Records from a collection
------------------------------------------------------------------------

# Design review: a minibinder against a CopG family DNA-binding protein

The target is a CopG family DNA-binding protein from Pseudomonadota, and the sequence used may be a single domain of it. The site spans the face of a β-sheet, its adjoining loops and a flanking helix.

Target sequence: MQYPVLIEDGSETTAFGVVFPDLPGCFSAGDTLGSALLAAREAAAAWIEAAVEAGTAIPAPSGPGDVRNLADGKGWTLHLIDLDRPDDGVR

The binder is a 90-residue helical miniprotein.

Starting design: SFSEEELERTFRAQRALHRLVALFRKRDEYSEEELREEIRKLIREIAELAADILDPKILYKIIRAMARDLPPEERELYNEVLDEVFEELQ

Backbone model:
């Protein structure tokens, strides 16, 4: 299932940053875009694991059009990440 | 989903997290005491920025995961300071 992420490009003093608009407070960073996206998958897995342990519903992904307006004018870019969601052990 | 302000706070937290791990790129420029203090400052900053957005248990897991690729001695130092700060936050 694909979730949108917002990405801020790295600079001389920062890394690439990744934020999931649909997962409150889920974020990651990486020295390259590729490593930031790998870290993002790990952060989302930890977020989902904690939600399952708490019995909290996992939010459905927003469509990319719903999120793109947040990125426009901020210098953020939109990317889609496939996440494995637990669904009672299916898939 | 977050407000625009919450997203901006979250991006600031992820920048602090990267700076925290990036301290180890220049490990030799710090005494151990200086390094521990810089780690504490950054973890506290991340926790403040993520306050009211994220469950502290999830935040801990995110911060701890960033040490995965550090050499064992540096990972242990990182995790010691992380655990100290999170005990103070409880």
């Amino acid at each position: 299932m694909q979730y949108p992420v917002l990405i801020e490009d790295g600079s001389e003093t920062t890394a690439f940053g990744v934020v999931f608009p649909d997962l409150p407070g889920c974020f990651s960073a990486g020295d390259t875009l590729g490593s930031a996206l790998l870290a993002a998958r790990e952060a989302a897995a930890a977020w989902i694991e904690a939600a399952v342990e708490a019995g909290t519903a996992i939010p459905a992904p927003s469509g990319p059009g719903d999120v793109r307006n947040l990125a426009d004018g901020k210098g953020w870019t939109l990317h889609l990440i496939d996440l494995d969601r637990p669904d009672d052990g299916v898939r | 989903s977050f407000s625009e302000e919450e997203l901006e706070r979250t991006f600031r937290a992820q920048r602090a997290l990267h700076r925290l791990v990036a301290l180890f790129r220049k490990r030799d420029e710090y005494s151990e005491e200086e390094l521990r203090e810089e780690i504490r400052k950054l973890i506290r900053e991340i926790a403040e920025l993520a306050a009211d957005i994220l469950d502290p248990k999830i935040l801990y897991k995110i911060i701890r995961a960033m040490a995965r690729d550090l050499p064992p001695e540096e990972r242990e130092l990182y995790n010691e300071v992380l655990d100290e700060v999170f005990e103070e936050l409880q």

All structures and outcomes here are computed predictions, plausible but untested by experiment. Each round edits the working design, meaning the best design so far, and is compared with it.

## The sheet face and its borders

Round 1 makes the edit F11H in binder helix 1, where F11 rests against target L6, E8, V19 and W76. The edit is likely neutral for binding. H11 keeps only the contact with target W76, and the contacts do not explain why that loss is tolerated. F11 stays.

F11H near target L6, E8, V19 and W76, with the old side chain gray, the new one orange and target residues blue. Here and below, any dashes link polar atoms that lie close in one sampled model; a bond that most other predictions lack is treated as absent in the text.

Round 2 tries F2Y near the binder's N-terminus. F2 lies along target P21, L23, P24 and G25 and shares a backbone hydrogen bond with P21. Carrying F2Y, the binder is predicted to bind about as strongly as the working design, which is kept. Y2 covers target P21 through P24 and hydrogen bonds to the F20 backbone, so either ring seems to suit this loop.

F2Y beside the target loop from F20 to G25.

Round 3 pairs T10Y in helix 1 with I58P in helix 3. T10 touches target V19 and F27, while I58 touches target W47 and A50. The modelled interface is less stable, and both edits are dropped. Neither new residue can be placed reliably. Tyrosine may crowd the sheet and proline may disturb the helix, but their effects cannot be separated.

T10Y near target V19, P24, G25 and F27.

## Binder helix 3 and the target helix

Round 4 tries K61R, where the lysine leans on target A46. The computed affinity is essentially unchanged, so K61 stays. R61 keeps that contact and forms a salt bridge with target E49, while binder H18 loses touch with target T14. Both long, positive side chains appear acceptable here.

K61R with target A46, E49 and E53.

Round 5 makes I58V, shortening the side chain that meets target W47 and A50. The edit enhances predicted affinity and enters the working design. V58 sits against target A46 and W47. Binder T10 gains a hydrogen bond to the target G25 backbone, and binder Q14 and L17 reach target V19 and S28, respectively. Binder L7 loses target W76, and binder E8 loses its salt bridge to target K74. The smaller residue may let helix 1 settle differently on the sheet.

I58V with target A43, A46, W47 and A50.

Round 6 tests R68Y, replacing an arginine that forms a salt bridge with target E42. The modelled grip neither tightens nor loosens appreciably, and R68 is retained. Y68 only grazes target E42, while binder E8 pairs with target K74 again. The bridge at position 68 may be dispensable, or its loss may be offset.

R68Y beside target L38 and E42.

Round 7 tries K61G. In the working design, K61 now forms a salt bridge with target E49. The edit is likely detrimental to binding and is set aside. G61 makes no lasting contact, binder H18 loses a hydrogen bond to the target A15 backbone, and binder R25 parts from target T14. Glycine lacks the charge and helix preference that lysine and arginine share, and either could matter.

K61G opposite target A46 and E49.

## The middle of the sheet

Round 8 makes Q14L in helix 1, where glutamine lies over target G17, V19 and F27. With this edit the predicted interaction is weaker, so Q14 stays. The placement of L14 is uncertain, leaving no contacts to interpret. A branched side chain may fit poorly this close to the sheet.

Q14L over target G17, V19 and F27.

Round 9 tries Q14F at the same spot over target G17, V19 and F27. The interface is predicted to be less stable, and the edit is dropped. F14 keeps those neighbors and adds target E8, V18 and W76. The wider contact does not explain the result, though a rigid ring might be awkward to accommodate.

------------------------------------------------------------------------

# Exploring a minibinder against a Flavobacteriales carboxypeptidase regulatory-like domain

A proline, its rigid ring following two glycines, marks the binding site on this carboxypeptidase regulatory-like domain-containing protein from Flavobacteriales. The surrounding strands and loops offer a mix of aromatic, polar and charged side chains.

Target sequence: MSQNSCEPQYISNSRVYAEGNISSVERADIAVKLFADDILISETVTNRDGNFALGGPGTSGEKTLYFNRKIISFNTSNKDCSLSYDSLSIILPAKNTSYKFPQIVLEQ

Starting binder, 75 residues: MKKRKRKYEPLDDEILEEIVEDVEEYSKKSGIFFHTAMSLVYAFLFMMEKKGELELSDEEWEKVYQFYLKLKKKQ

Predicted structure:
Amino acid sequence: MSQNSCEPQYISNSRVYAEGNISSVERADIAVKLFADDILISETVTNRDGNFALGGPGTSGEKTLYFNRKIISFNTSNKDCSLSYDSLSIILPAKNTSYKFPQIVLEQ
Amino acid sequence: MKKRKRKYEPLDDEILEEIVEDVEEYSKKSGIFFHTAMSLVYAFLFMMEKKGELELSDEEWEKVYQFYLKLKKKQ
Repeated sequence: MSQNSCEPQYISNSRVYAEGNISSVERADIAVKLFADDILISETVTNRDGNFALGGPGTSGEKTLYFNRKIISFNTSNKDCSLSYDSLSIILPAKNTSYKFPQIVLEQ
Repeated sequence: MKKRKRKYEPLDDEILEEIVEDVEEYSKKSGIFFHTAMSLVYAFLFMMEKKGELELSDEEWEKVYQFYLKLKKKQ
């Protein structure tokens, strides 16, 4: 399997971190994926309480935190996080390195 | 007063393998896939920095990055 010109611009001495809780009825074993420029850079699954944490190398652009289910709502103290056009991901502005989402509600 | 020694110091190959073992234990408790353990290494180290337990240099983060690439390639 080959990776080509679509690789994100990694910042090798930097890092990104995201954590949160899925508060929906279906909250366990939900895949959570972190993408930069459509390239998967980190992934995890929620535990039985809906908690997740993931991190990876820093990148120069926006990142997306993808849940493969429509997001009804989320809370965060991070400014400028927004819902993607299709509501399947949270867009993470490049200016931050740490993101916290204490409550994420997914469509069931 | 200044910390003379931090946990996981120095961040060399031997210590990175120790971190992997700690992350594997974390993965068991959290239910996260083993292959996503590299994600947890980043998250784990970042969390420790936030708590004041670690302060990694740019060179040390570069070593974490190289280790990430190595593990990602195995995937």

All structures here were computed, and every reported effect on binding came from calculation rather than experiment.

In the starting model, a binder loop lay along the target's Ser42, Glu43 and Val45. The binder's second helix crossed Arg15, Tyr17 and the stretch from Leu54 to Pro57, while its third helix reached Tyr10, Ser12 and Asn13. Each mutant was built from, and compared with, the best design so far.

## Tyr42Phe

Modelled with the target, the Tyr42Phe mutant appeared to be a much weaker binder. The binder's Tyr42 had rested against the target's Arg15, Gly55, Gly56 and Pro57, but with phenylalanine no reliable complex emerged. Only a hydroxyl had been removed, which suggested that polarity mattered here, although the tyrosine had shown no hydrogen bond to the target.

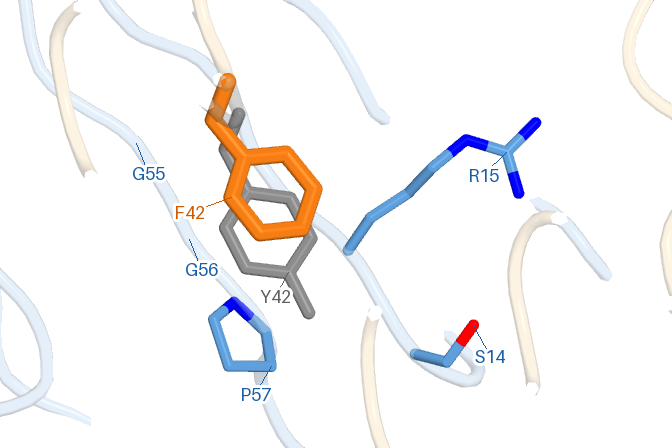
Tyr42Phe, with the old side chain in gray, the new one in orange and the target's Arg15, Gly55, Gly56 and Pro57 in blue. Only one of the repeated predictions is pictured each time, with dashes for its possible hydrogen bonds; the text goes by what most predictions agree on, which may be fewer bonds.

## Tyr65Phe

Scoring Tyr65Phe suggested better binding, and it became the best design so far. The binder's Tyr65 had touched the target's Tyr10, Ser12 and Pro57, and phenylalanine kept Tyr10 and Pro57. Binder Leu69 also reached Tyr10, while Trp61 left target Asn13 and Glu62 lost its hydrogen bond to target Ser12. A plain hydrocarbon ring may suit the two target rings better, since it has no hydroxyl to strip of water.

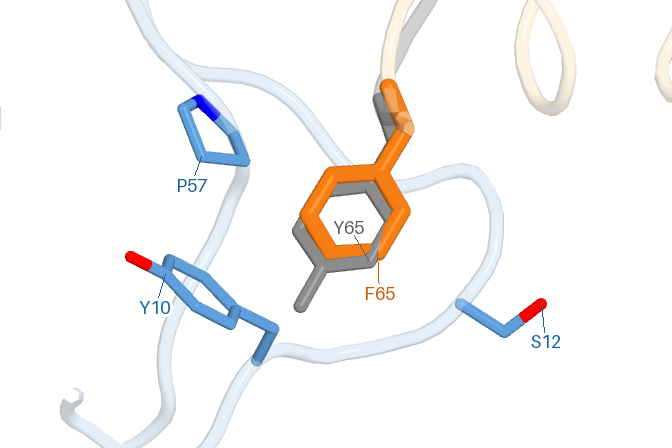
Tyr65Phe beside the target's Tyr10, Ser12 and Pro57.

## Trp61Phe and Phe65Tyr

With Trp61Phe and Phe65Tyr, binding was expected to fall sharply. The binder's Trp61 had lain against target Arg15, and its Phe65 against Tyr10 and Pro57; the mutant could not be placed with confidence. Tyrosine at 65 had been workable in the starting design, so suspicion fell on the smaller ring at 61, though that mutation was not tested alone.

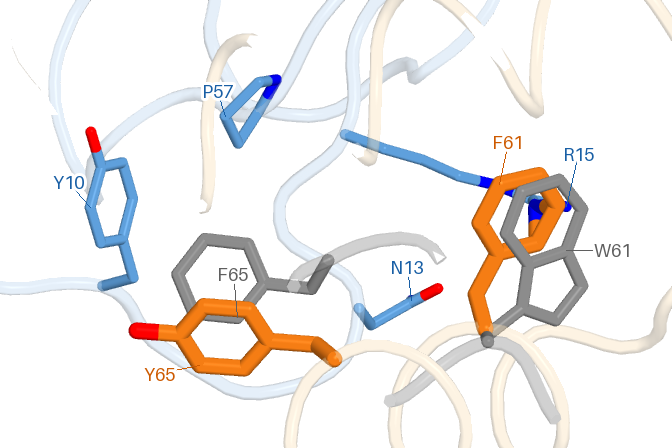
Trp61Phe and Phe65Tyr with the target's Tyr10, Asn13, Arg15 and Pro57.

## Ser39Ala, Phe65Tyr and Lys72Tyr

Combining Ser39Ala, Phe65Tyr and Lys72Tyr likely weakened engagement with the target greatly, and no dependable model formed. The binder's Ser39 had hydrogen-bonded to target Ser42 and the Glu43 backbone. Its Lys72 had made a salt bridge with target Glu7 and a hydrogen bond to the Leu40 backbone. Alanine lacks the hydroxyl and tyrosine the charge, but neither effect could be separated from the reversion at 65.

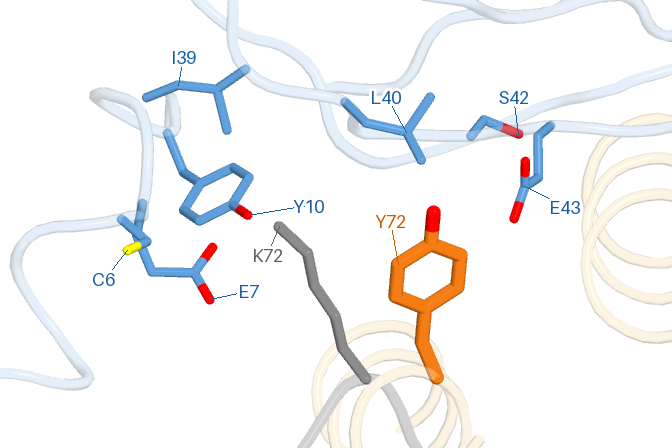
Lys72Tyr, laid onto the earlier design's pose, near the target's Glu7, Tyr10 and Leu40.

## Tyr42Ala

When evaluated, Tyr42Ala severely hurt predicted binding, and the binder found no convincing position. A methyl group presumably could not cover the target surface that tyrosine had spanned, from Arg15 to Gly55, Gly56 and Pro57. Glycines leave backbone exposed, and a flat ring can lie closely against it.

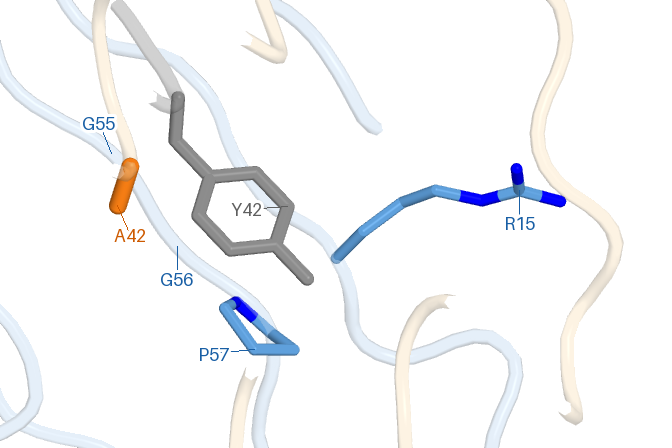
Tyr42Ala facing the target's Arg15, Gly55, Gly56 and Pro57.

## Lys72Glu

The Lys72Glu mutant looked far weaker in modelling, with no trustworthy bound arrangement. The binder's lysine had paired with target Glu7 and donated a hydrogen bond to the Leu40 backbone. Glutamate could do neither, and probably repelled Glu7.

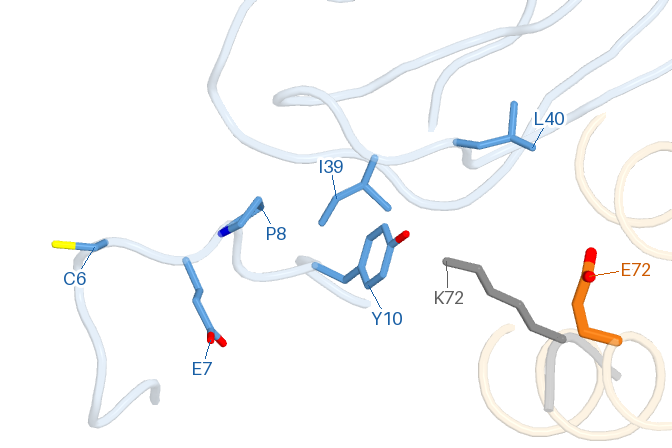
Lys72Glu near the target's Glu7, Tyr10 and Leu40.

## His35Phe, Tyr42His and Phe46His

------------------------------------------------------------------------

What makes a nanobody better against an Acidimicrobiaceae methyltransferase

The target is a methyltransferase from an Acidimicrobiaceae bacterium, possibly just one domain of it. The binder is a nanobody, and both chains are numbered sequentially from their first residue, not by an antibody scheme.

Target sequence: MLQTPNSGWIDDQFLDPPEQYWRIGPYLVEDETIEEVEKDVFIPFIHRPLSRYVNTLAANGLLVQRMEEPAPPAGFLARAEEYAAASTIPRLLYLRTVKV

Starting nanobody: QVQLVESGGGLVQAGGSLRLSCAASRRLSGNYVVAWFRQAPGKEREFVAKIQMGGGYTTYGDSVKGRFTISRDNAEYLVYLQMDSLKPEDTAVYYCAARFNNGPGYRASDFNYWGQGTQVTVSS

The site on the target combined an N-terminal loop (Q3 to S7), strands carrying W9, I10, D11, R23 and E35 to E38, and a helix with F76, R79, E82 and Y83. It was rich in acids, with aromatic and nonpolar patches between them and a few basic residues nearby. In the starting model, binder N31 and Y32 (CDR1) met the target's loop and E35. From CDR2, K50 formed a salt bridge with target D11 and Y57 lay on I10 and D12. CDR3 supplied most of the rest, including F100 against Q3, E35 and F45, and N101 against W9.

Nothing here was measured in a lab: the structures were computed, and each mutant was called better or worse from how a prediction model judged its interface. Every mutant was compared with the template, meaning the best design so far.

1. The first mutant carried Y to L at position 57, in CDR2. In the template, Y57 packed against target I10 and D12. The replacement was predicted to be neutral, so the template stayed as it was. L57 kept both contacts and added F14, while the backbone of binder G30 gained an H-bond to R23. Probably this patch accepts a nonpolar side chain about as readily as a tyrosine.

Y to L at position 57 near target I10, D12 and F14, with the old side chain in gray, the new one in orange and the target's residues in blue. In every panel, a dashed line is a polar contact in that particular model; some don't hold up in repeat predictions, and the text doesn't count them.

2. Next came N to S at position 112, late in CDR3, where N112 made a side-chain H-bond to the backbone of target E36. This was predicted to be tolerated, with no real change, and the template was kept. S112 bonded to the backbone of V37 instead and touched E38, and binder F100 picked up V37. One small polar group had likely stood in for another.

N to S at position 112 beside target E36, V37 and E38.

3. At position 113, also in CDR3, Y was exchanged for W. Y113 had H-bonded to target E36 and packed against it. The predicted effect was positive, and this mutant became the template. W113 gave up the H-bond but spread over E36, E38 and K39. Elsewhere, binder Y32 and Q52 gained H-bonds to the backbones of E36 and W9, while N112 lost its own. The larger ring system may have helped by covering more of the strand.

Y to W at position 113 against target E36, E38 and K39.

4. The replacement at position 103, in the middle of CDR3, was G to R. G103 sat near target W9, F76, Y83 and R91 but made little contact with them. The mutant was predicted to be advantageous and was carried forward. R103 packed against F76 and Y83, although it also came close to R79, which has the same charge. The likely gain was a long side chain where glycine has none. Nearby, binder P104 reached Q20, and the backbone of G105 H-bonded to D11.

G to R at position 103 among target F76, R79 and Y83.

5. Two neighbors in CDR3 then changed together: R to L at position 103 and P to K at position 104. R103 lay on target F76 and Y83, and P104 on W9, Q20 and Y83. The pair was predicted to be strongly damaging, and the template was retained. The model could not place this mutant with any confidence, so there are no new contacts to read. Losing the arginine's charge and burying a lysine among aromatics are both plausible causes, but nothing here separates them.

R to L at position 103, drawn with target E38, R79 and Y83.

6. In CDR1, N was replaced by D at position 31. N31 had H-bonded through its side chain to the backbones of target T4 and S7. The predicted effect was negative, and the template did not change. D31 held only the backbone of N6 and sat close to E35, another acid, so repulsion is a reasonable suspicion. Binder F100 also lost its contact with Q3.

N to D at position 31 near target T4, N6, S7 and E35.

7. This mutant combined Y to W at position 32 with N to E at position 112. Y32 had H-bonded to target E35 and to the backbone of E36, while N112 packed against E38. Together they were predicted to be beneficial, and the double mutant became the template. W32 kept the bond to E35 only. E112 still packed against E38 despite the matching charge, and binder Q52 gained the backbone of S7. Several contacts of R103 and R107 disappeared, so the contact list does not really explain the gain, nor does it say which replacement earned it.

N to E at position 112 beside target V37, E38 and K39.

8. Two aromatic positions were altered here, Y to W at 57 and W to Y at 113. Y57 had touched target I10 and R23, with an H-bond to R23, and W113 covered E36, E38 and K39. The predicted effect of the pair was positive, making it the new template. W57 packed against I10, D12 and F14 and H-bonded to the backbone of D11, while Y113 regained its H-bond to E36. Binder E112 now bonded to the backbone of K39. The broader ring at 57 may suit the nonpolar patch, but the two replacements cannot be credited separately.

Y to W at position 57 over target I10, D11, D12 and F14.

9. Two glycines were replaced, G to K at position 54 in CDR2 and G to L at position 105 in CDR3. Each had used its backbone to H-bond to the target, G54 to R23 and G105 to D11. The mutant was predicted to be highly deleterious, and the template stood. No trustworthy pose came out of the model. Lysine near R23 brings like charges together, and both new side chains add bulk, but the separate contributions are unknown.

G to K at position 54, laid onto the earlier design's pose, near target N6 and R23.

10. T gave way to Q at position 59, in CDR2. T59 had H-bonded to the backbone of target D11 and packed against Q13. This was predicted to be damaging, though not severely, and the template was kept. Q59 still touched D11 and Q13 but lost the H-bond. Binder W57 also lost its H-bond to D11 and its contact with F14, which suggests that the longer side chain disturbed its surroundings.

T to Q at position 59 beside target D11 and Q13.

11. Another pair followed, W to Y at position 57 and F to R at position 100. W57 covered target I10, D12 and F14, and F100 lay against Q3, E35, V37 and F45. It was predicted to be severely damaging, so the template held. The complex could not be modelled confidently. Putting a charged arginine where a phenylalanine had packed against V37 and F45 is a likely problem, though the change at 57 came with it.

------------------------------------------------------------------------

▶ _EXERCISE INSTRUCTIONS_
Retype exactly, and only, the lines above from the one where "6. In CDR1, N" occurs up to and including the one where "Y to W at position 57" occurs.

▶ _EXPECTED ANSWER_
6. In CDR1, N was replaced by D at position 31. N31 had H-bonded through its side chain to the backbones of target T4 and S7. The predicted effect was negative, and the template did not change. D31 held only the backbone of N6 and sat close to E35, another acid, so repulsion is a reasonable suspicion. Binder F100 also lost its contact with Q3.

N to D at position 31 near target T4, N6, S7 and E35.

7. This mutant combined Y to W at position 32 with N to E at position 112. Y32 had H-bonded to target E35 and to the backbone of E36, while N112 packed against E38. Together they were predicted to be beneficial, and the double mutant became the template. W32 kept the bond to E35 only. E112 still packed against E38 despite the matching charge, and binder Q52 gained the backbone of S7. Several contacts of R103 and R107 disappeared, so the contact list does not really explain the gain, nor does it say which replacement earned it.

N to E at position 112 beside target V37, E38 and K39.

8. Two aromatic positions were altered here, Y to W at 57 and W to Y at 113. Y57 had touched target I10 and R23, with an H-bond to R23, and W113 covered E36, E38 and K39. The predicted effect of the pair was positive, making it the new template. W57 packed against I10, D12 and F14 and H-bonded to the backbone of D11, while Y113 regained its H-bond to E36. Binder E112 now bonded to the backbone of K39. The broader ring at 57 may suit the nonpolar patch, but the two replacements cannot be credited separately.

Y to W at position 57 over target I10, D11, D12 and F14.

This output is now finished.